— PROBLEM STATEMENT —
Each line from the one that holds "Reply: H:Phe33 lies" to the end of the entries is to be given again exactly. Do not include pictures.

RECORDED DATA Start Marker

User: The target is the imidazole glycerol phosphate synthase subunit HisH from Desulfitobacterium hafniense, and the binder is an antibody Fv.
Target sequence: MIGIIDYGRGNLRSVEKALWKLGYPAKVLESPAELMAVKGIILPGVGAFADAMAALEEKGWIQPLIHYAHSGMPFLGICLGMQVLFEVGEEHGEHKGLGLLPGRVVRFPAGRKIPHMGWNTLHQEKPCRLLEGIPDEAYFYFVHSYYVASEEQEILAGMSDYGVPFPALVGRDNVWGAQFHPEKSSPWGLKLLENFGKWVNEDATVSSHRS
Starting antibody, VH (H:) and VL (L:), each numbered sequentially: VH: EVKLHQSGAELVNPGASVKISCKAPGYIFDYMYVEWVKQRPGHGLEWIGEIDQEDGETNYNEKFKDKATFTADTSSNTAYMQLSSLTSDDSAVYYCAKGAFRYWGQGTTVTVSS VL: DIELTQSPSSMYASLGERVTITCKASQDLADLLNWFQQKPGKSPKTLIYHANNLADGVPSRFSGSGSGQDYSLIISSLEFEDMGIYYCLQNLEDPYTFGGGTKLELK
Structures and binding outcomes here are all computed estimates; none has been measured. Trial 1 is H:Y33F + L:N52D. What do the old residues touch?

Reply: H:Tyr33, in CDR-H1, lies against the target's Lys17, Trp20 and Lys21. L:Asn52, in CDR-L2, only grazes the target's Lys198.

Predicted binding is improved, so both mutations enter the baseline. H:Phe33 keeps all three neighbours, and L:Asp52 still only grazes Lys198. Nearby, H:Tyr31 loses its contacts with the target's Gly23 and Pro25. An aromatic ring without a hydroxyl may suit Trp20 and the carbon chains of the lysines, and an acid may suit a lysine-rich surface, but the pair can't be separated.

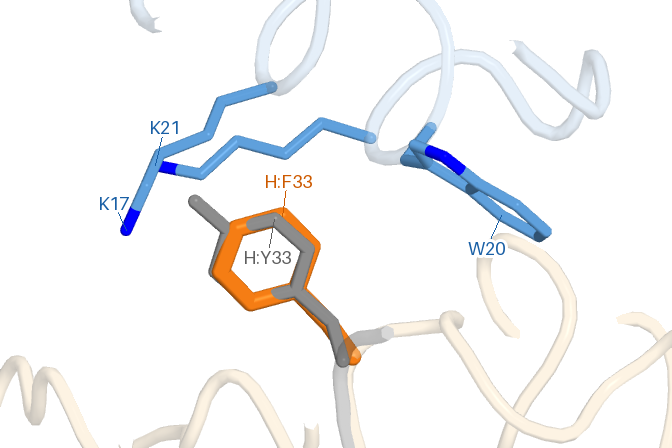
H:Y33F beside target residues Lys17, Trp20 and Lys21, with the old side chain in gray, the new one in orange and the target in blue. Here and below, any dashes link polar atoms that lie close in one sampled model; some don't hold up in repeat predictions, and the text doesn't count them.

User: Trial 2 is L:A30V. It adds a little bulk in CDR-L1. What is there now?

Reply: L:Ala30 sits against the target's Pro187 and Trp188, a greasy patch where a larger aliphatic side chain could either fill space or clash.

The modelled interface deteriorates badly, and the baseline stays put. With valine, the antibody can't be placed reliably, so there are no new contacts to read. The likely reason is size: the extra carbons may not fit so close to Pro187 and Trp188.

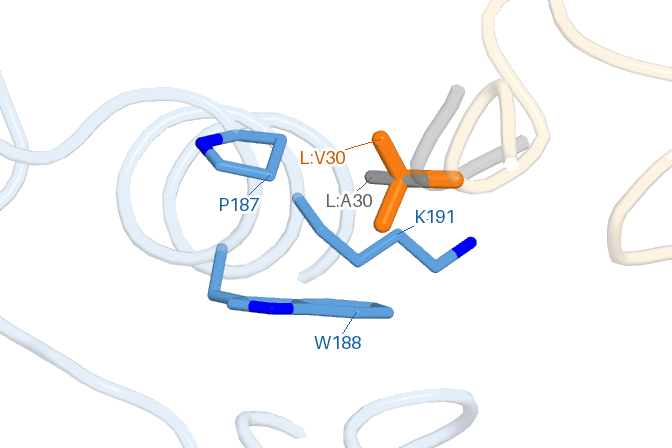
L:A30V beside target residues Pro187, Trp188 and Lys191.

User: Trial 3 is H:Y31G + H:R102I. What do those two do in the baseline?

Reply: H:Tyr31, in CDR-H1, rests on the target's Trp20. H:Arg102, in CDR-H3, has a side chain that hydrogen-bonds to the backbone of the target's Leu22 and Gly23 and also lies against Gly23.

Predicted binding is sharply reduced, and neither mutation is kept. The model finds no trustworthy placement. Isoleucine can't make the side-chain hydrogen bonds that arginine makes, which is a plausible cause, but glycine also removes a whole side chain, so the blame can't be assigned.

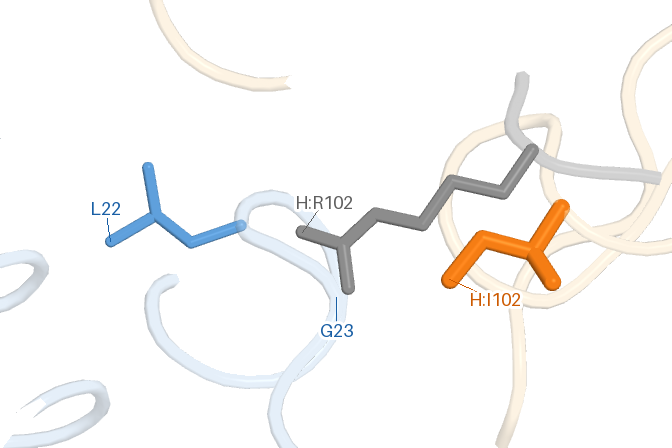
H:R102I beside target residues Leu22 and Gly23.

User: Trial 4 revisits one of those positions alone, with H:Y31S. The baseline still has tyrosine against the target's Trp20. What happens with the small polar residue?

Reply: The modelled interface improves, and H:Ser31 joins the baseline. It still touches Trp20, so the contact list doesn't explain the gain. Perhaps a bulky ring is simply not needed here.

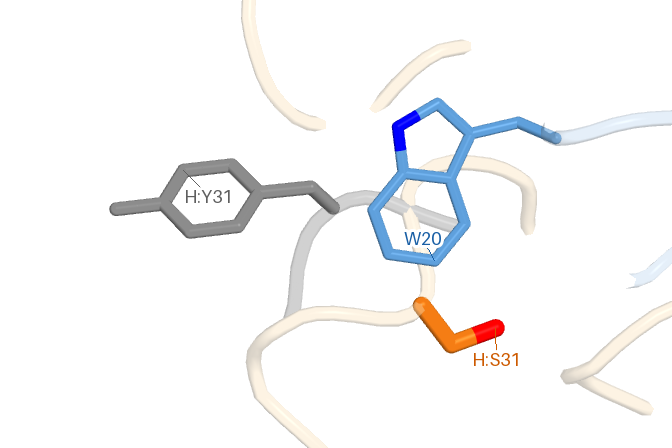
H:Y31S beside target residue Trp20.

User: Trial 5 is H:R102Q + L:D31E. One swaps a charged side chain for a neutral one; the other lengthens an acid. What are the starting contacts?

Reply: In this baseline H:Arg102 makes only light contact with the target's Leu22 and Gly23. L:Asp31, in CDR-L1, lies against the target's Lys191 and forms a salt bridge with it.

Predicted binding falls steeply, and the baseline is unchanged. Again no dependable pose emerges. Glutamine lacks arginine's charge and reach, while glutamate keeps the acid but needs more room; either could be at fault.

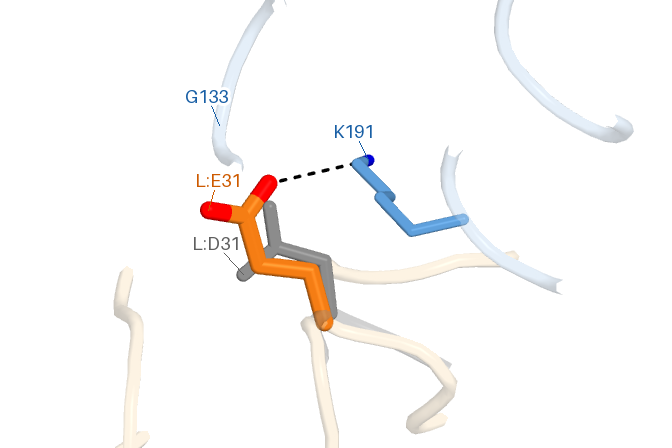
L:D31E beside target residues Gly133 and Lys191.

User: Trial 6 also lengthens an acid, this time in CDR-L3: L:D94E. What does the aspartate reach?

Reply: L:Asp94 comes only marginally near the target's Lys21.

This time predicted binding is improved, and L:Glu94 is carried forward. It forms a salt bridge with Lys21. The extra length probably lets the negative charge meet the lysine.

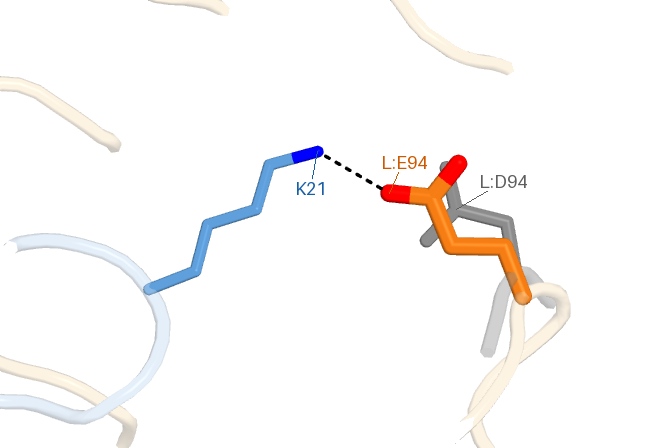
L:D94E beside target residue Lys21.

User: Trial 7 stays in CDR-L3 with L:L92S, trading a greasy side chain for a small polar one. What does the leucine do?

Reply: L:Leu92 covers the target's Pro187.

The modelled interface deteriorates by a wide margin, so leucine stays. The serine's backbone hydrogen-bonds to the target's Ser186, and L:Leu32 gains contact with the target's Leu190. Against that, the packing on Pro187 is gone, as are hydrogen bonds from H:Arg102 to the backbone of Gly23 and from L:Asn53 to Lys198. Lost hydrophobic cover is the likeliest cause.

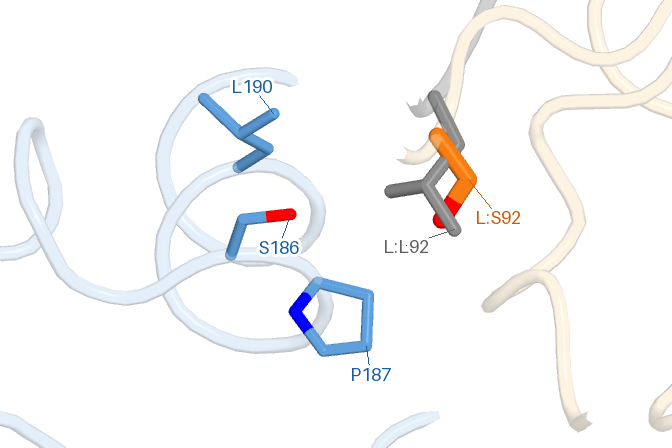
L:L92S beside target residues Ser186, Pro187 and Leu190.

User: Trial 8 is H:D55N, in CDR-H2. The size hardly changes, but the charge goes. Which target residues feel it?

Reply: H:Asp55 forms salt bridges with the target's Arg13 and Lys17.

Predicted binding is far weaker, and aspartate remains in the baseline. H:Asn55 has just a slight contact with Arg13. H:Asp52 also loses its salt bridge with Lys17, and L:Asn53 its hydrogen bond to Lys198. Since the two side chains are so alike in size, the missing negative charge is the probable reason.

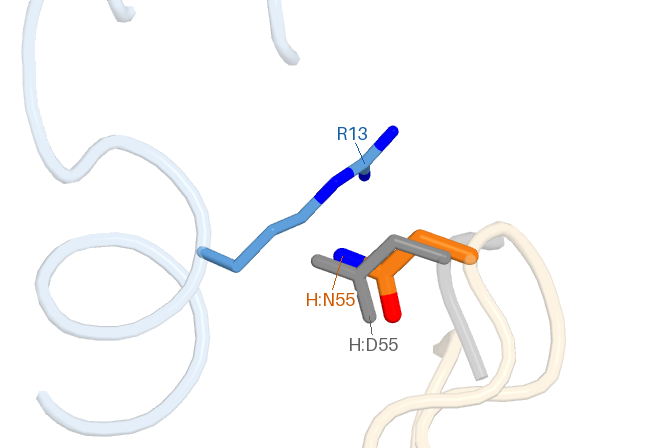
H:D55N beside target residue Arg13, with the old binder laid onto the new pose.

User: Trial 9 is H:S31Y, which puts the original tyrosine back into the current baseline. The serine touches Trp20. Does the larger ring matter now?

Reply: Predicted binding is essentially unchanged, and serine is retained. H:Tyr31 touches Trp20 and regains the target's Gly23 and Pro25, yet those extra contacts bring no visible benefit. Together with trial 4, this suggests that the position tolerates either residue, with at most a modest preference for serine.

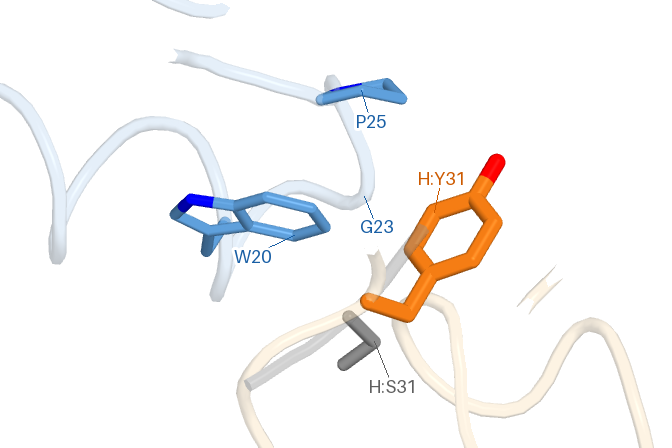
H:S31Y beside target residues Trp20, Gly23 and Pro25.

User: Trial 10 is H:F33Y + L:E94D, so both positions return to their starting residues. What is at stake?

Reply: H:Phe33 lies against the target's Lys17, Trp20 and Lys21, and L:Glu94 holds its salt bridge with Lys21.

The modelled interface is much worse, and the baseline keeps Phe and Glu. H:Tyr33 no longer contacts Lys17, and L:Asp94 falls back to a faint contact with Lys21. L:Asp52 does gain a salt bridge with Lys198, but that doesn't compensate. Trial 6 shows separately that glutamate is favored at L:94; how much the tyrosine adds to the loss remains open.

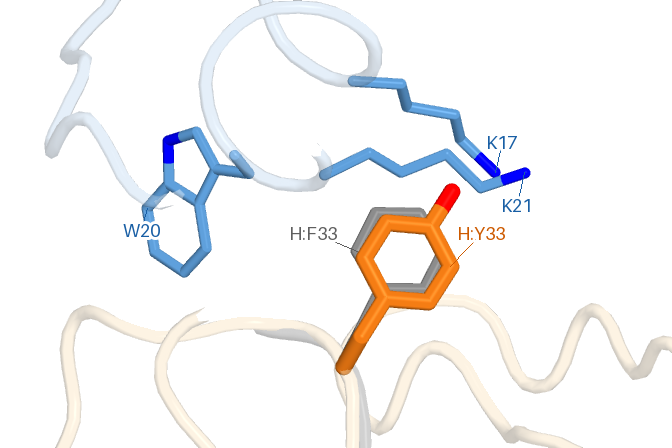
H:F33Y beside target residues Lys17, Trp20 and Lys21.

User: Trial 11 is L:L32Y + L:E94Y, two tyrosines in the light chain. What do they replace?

RECORDED DATA End Marker

— TASK SOLUTION —
Reply: H:Phe33 lies against the target's Lys17, Trp20 and Lys21, and L:Glu94 holds its salt bridge with Lys21.

The modelled interface is much worse, and the baseline keeps Phe and Glu. H:Tyr33 no longer contacts Lys17, and L:Asp94 falls back to a faint contact with Lys21. L:Asp52 does gain a salt bridge with Lys198, but that doesn't compensate. Trial 6 shows separately that glutamate is favored at L:94; how much the tyrosine adds to the loss remains open.

H:F33Y beside target residues Lys17, Trp20 and Lys21.

User: Trial 11 is L:L32Y + L:E94Y, two tyrosines in the light chain. What do they replace?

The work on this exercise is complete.